Von 7-9 Uhr abends ist jetzt die berühmte Tanzstunde, welche ich glücklicherweise mit mehreren Bekannten, namentlichen mit meinem näheren Freunde Dreier aus Bremen und dessen Bekannten Knauf, zusammen habe, so daß wir uns die höchst langweilige Geschichte durch gegenseitiges Amüsement recht munter und lustig machen. Unser Tanzmeister, Herr Quäsar, ein fast ebenso breiter und dicker als langer Fleischklumpen, sowie seine kaum weniger wohlbeleibte Frau Ballettmeisterin geben uns in der Tat durch die Beschränkheit des Gehirns, das der Hypertrophie ihres Fettzellgewebes entsprechend atrophisch geworden zu sein scheint, Stoff genug zum Lachen und Lustigmachen. Die ersten Stunden brachte er bloß damit zu, uns einzuschulen, wie wir Komplimente zu machen, insbesondere aber, wie wir uns vor dem König und der Königin zu benehmen hätten. Gegenwärtig wird eifrigst Fran*aise einstudiert (mit sechs Damen), wobei ich mit meinen langen Beinen oft großartige Sätze durch den halben Tanzsaal mache. Überhaupt ist mein Ungeschick dabei natürlich bewundernswert. Nach der Tanzstunde oder an den Tagen, wo diese nicht stattfindet, nach der englischen Stunde, welche ich bei einem ganz sonderbaren Engländer, Mr. Watson Sratshard, genieße, gehe ich gewöhnlich ein wenig mit Beckmann und Strube kneipen. Dann wird regelmäßig noch bis 12 oder 1 Uhr zu Hause gearbeitet. Namentlich will ich jetzt in diesen Stunden meine Reisebeschreibung wieder fortsetzen, deren Ausarbeitung mir ungemein großes Vergnügen macht, da ich alle die herrlichen Genüsse der unvergeßlichen Reise dabei noch einmal im Geiste durchlebe. Schade nur, daß ich bei der geringen Übung im Schreiben, die leider bei unseren Universitätsstudien noch so sehr vernachlässig wird, so daß wir die geringe, auf der Schule erworbene Stilfertigkeit bald wieder einbüßen, so wenig imstande bin, die verschiedenen lebhaften Gefühle, Ansichten und Genüsse, die noch bei der Rückerinnerung an die herrlichen Erlebnisse meine Sinne lebhaft erregen, treu wiederzugeben . . .

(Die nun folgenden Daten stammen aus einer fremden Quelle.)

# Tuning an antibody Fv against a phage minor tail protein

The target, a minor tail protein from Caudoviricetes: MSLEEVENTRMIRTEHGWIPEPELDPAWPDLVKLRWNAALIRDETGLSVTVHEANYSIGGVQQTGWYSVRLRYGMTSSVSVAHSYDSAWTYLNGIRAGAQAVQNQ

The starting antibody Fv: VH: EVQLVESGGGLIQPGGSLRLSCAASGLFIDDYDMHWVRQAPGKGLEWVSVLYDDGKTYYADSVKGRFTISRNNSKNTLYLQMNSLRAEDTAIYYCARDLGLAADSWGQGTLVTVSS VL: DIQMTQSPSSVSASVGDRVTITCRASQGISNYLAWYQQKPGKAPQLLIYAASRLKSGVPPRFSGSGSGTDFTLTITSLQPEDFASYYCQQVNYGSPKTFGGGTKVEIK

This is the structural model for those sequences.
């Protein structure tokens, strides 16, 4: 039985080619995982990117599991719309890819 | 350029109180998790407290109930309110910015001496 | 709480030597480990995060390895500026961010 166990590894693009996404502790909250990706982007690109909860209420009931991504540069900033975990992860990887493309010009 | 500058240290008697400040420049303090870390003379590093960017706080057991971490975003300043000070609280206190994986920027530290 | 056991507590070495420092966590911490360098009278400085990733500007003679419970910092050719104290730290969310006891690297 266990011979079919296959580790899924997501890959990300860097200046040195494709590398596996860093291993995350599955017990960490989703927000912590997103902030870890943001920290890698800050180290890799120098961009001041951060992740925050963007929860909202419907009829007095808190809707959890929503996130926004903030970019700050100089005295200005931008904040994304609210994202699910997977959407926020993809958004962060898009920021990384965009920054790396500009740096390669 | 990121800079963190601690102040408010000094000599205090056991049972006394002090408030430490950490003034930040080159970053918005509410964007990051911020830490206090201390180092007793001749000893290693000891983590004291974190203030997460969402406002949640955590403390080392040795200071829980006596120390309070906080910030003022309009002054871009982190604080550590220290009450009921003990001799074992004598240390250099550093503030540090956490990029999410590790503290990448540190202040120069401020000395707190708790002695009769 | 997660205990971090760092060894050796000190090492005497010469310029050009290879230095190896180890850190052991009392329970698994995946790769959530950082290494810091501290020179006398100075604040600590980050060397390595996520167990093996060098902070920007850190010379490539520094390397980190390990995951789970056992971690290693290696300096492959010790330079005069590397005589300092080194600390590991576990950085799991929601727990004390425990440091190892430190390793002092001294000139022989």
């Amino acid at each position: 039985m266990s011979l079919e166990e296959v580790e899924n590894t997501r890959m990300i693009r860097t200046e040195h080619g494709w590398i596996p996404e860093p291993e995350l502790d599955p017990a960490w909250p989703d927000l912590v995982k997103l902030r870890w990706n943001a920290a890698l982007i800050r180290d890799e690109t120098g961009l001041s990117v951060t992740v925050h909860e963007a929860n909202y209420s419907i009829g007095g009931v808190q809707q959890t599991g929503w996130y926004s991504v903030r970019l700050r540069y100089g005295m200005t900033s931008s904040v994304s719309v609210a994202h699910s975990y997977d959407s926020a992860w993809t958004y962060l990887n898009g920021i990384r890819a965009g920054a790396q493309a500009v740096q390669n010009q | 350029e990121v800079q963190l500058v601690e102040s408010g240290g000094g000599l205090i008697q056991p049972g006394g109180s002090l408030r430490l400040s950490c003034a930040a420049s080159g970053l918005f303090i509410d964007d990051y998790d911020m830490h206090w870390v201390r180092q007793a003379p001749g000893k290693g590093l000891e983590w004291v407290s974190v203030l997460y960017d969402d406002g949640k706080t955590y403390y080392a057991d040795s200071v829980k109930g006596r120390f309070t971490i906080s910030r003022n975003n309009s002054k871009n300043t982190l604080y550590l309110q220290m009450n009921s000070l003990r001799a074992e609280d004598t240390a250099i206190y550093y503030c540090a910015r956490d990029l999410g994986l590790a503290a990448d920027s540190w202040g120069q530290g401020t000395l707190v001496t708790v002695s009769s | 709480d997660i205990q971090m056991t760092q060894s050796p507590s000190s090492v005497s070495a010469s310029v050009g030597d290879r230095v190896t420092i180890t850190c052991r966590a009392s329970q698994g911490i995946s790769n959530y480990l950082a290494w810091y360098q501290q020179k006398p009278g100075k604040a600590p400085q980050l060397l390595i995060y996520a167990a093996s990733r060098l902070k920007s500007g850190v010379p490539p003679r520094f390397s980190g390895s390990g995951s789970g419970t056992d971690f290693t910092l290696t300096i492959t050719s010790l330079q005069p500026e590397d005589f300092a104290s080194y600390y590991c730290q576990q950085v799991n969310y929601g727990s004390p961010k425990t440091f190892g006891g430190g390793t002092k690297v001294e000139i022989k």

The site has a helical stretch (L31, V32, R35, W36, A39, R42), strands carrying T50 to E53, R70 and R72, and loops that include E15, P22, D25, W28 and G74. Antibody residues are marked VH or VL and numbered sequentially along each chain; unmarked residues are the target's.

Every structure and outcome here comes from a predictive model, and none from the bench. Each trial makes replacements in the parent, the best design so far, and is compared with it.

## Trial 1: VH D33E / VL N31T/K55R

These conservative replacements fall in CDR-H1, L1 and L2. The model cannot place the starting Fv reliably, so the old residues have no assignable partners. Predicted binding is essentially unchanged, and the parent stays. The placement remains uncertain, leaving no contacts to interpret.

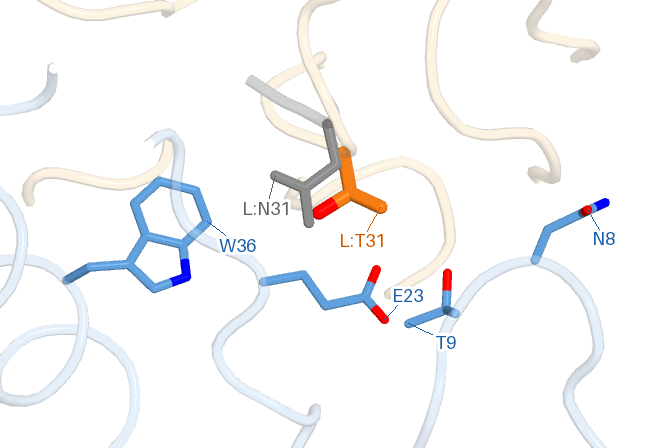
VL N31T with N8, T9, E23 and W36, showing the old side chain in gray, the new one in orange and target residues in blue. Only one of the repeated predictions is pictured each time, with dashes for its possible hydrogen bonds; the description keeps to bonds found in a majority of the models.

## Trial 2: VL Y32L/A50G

Zu den Bocksbeuteln, die Ihr lieben Alten Euch zu Papas Geburtstag recht gut schmecken lassen mögt, habe ich auch noch ein paar Proben der herrlichen Tiroler Alpenpflänzchen gelegt, von denen ich einen großen Stoß mitgebracht, ferner eine graphische Darstellung meiner Reiseroute zu besserer Verfolgung meines Wegs, genau nach der trefflichen Mayrschen Karte von Tirol, die mir überall von größtem Nutzen war, und die ich in ihrer ganzen Ausdehnung, von Westen (Mailand, Comer See) bis Osten (Hallstadt, Traunsee) und von Norden (Augsburg) bis Süden (Oberitalien) durchreist habe, durchgezeichnet. Endlich lege ich Euch das kleine Reiseskizzenbuch bei, das freilich eigentlich nur für mich, für den Zeichner selbst, für den sich an jedem Bleistiftstrich ein Heer von Erinnerungen der süßesten Art knüpft, Wert hat, während die übrigen Leute aus dem Geschnörkel und Gekrakel der natürlich immer in der größten Eilfertigkeit hingeworfenen Skizzen schwerlich klug werden dürften. Die meisten Skizzen stellen noch dazu nur die Umrisse von Gebirgsketten dar, die für mich in mehrfacher Hinsicht interessant waren. Indes dachte ich doch, daß einzelnes, z. B. namentlich die späteren Tiroler Ansichten, die Ortlerspitze usw., Dir, lieber Papa, nicht ganz ohne Interesse sein würde. Später denke ich nach diesen Skizzen noch größere Landschaftsbilder auszuführen. Jetzt tut mir's oft recht leid, daß ich nicht noch mehr Skizzen aufgenommen habe. Sie sind doch eine gar zu liebe Erinnerung, und bei jedem Bildchen, es mag noch so unvollkommen sein, fällt einem die ganze interessante Situation wieder ein, in der man seinen Abriß entwarf. Ich verfalle jedesmal beim Anschauen eines solchen Umrisses in eine ganze Suite von Reisegedanken. Das ist auch einer der großen Vorteile des Alleinreisens, daß man sich, falls es sonst die Zeit und Umstände erlauben, hinsetzen und zeichnen kann, wann und wo man will. Überhaupt hat mir das Soloreisen im ganzen so außerordentlich gut gefallen, daß ich bei künftigen Reisen immer wieder allein mich auf den Weg machen werde, falls ich nicht einen sehr intimen Freund zum Gefährten finde, der ganz meine Neigungen und Bedürfnisse teilt. Man wird dabei viel selbstständiger, wird mehr gezwungen, mit andern Leuten zu verkehren und geht dabei viel mehr aus sich heraus. Auch ist es gar zu angenehm, ganz sein eigner Herr zu sein, zu gehen und zu ruhen, wie wann und wo man Lust hat, und an jedem Ort zu bleiben, so lange es einem gefällt . . .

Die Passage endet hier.